[Dataset items]
****
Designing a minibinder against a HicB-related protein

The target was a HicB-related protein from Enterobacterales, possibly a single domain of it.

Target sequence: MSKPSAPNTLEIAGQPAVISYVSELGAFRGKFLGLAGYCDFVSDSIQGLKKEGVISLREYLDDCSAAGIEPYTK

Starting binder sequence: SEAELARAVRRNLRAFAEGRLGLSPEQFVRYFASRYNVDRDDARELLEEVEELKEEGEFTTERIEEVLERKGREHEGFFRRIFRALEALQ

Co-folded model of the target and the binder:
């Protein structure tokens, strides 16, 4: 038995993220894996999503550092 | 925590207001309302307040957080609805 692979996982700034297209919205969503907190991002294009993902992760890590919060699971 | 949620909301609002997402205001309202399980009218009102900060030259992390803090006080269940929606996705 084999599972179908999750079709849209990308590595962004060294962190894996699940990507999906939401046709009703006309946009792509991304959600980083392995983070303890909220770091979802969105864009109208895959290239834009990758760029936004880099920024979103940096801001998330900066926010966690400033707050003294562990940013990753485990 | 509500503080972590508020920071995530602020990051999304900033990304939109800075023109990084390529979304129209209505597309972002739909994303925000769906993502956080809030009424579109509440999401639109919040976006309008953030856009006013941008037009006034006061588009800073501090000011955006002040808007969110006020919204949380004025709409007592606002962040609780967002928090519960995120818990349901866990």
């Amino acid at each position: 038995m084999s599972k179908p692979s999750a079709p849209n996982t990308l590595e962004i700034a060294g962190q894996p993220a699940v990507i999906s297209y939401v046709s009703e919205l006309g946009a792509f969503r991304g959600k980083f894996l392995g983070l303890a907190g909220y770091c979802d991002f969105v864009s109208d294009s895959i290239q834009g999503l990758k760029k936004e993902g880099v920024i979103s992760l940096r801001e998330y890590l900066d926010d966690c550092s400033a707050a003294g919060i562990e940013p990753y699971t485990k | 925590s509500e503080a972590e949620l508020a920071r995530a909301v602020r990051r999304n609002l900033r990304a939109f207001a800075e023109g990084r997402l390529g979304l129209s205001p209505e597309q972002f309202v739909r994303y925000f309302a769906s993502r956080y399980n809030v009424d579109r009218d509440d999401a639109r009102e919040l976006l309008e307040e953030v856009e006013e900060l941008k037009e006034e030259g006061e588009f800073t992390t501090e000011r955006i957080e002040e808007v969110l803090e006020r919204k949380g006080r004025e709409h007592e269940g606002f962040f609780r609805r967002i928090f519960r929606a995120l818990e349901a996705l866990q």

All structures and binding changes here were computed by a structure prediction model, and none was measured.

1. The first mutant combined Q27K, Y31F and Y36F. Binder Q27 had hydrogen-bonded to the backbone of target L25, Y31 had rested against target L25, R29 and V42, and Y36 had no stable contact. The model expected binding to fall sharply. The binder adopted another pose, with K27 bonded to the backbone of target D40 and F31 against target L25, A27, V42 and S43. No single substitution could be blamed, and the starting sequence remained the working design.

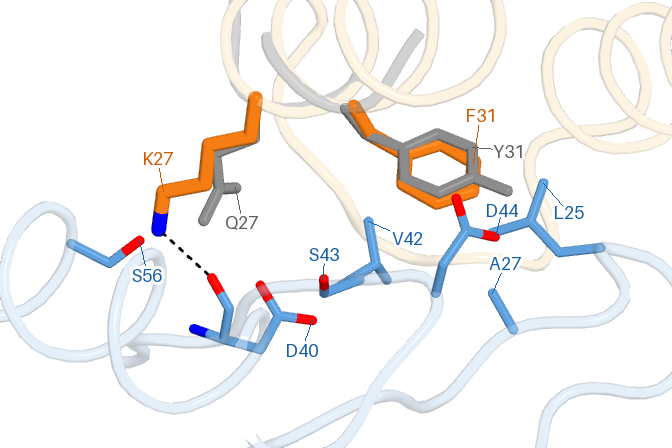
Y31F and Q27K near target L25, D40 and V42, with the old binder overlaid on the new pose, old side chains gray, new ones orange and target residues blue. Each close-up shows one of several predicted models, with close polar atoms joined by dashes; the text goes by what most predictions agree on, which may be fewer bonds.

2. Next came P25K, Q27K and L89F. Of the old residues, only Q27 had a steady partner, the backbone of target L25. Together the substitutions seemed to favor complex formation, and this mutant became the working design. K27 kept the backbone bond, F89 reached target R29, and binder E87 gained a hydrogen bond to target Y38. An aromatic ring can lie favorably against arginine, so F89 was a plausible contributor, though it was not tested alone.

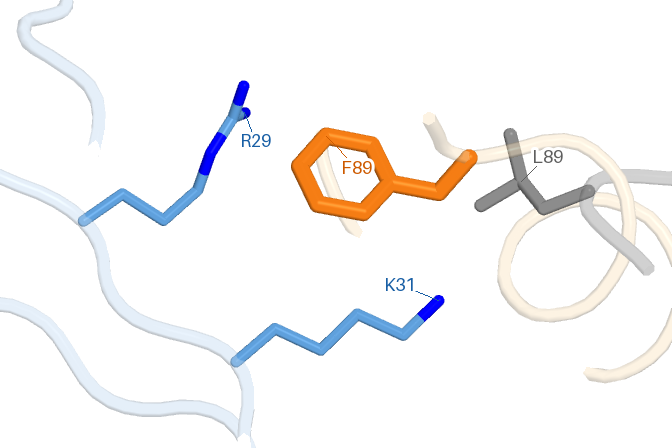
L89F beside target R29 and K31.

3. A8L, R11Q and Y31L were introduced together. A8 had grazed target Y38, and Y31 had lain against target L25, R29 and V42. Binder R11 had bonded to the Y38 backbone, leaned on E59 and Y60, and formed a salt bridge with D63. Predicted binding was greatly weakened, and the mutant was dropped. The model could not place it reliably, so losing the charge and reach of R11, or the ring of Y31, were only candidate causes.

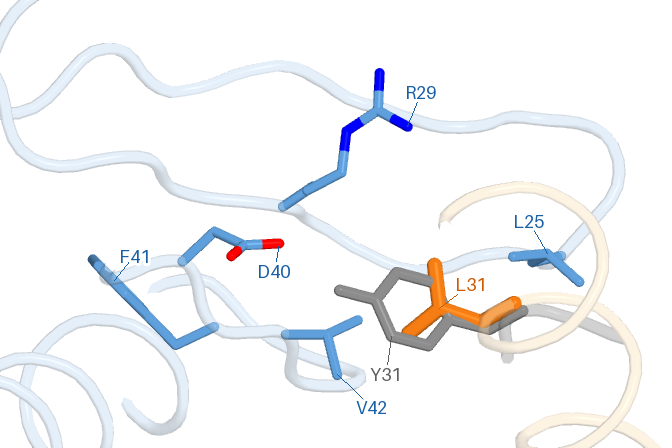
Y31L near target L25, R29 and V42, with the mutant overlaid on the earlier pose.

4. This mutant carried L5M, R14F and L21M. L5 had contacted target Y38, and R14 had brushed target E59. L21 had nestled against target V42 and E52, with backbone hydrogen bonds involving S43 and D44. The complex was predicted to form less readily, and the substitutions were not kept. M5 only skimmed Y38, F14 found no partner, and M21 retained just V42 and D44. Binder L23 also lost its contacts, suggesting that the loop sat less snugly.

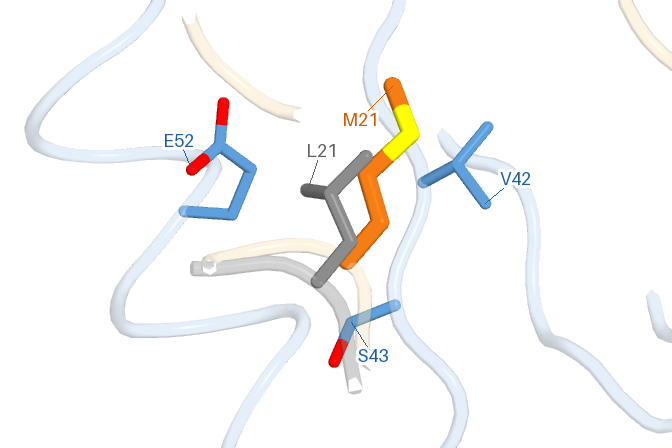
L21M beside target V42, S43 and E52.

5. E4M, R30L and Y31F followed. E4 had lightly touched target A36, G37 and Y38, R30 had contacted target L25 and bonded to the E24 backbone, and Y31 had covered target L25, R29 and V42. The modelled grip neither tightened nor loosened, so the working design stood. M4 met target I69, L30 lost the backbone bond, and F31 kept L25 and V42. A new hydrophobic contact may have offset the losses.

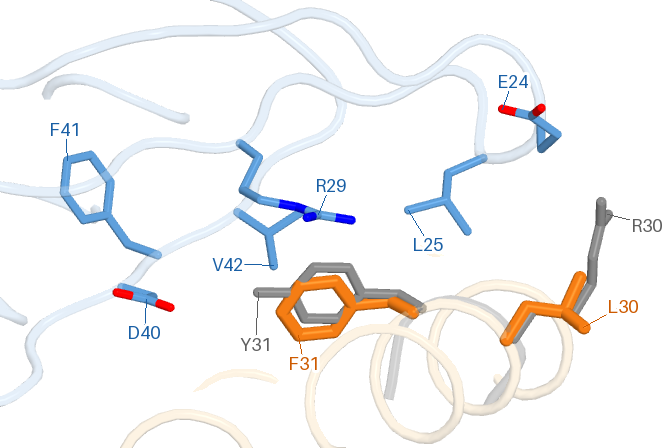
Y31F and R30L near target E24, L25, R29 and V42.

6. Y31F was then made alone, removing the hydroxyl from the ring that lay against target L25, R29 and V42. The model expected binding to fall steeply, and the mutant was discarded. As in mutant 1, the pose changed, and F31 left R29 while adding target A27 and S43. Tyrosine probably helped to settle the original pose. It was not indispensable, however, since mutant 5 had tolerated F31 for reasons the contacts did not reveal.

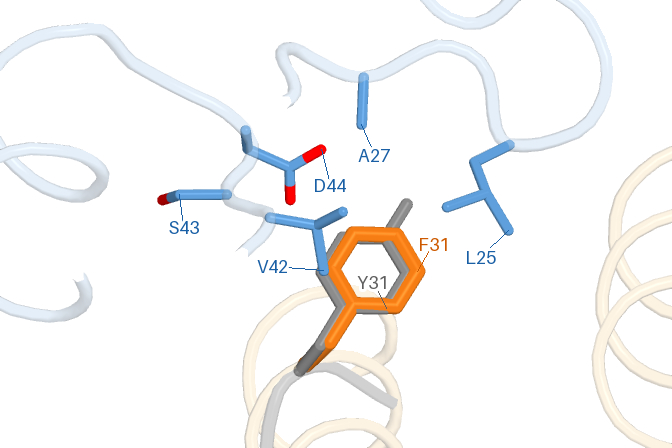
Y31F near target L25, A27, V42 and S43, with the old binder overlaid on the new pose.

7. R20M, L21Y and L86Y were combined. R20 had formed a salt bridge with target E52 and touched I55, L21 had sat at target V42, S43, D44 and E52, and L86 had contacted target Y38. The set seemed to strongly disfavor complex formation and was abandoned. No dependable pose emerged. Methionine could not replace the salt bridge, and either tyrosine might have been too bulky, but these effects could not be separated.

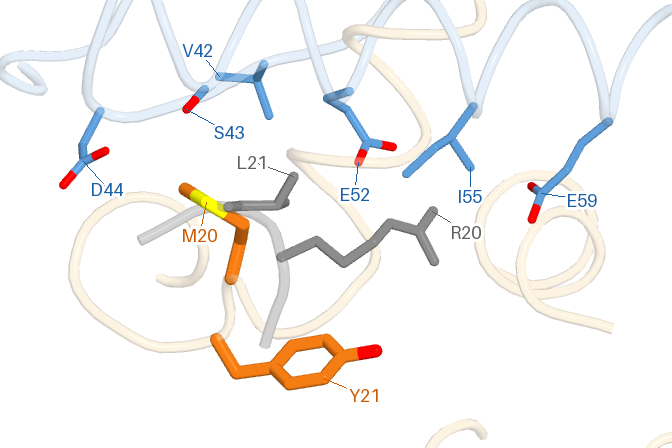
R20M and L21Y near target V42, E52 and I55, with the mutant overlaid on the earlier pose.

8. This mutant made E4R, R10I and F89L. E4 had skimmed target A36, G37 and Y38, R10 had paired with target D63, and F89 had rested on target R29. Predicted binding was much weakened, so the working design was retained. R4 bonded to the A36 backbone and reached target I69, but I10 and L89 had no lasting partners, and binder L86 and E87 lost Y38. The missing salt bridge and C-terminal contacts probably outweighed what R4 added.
****
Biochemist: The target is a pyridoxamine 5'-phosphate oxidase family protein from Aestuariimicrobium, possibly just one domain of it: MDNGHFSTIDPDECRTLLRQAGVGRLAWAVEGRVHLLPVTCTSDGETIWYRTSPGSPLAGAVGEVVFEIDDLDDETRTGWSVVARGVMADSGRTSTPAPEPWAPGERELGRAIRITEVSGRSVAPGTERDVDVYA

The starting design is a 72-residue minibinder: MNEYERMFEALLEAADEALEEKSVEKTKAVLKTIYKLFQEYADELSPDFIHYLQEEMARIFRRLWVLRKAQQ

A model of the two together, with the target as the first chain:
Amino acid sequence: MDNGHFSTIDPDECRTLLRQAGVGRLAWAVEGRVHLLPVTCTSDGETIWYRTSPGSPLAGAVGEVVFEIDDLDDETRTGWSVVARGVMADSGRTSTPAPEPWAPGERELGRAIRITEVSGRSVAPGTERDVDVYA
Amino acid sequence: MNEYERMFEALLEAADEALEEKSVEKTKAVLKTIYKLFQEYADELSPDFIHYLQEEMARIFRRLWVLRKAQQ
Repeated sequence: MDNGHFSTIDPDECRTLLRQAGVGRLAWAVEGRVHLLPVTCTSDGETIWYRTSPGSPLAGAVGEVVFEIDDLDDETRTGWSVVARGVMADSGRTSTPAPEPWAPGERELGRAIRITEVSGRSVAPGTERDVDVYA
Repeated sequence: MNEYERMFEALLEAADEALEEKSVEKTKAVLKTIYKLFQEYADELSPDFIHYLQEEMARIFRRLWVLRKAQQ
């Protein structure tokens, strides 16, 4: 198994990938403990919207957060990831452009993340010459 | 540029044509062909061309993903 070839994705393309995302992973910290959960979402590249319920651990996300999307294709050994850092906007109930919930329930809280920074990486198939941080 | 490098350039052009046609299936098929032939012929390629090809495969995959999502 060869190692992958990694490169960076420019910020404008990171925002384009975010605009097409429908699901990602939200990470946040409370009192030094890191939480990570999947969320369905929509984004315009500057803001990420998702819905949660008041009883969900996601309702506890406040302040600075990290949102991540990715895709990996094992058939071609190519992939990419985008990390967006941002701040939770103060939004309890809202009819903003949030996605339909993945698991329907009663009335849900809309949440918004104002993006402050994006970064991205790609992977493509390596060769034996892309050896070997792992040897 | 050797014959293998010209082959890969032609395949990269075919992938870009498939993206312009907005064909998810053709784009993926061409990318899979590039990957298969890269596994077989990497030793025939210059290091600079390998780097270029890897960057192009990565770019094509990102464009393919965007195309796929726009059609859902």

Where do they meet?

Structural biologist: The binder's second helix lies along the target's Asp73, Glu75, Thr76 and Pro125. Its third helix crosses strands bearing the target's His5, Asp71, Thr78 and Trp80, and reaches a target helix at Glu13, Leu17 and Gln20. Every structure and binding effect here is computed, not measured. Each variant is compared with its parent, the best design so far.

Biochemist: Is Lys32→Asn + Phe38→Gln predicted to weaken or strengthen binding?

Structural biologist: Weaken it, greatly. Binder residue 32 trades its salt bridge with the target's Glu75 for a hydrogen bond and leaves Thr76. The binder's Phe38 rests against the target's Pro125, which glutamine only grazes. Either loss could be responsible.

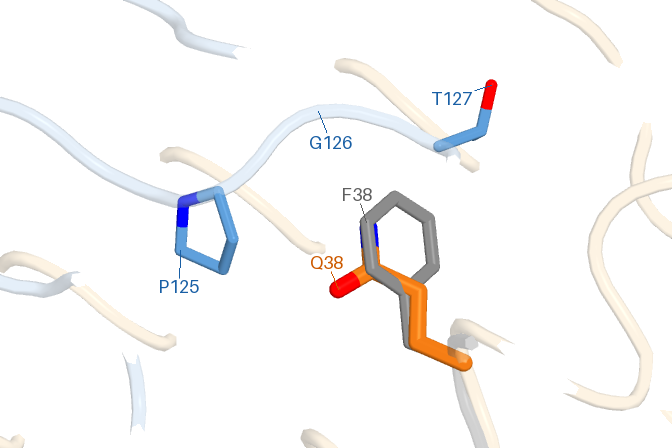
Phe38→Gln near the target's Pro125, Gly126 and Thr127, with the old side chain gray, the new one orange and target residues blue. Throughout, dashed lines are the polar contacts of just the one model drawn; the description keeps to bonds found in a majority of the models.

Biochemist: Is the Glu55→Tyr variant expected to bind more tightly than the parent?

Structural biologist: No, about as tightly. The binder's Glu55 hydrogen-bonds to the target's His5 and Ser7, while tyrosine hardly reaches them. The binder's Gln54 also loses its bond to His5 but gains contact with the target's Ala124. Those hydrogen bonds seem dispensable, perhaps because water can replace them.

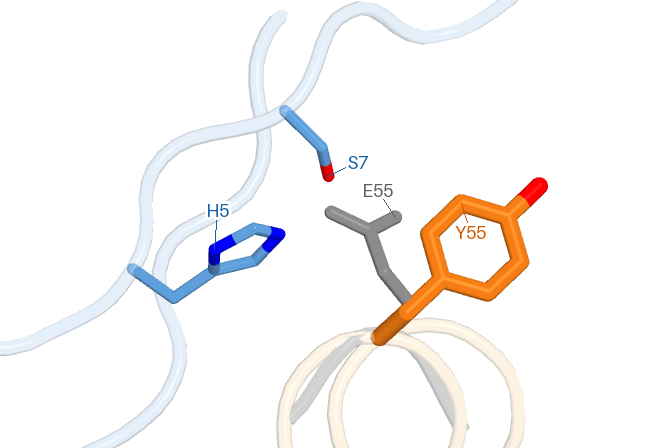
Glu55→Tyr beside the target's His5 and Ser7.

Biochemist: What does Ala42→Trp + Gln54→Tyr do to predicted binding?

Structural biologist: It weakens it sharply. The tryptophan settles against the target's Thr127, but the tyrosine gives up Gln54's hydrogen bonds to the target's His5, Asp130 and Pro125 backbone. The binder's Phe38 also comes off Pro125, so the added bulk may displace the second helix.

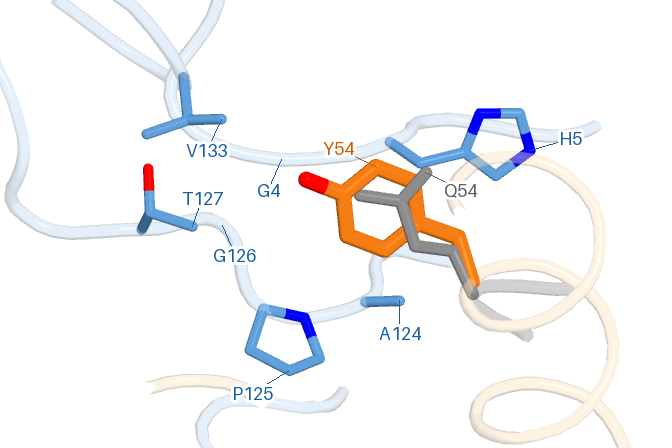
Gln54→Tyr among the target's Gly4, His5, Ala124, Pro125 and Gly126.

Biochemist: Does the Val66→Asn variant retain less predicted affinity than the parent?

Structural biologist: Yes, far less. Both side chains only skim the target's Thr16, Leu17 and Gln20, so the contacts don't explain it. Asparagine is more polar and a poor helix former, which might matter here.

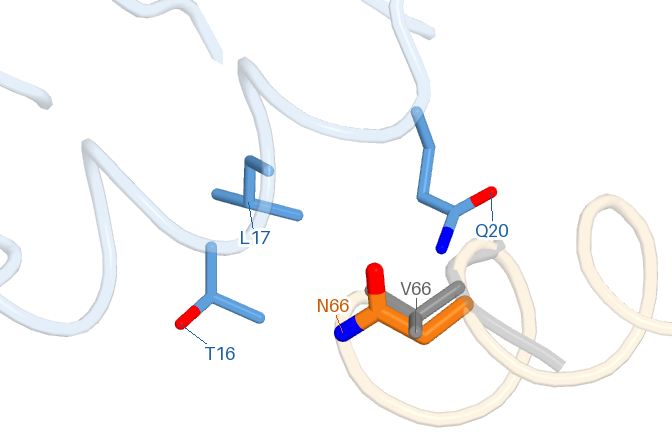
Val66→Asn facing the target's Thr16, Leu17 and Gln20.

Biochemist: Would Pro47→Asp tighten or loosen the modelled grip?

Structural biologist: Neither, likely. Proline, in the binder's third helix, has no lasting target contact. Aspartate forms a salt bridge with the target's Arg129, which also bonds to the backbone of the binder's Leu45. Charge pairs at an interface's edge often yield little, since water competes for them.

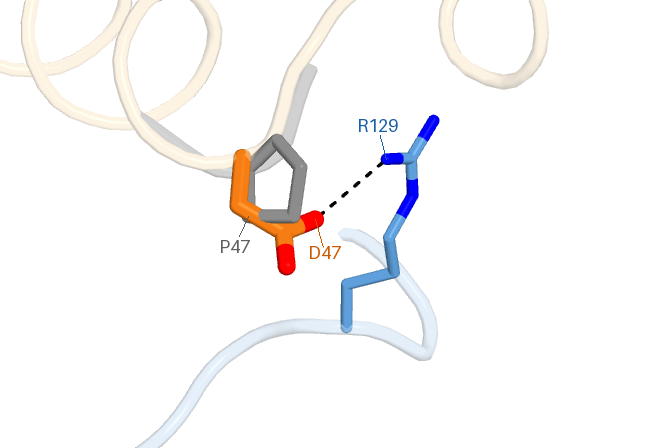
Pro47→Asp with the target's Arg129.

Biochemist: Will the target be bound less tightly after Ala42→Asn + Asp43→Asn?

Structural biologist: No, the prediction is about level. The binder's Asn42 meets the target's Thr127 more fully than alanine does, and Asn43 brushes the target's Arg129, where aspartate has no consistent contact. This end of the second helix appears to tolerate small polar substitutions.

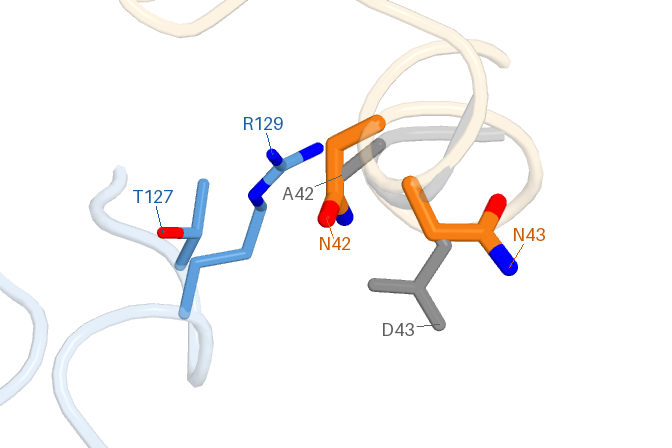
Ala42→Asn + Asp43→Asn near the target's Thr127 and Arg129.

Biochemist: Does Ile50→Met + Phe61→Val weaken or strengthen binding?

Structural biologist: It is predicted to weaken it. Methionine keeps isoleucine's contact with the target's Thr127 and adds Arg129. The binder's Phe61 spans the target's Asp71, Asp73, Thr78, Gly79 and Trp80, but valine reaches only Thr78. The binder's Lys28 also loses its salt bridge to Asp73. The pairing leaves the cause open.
****
## What to produce
In the entries above, one line contains "L21M beside target V42, S43 and E52." and another contains "5. E4M, R30L". Reproduce exactly those two lines and the lines between them, nothing else.

## Answer for the task
L21M beside target V42, S43 and E52.

5. E4M, R30L and Y31F followed. E4 had lightly touched target A36, G37 and Y38, R30 had contacted target L25 and bonded to the E24 backbone, and Y31 had covered target L25, R29 and V42. The modelled grip neither tightened nor loosened, so the working design stood. M4 met target I69, L30 lost the backbone bond, and F31 kept L25 and V42. A new hydrophobic contact may have offset the losses.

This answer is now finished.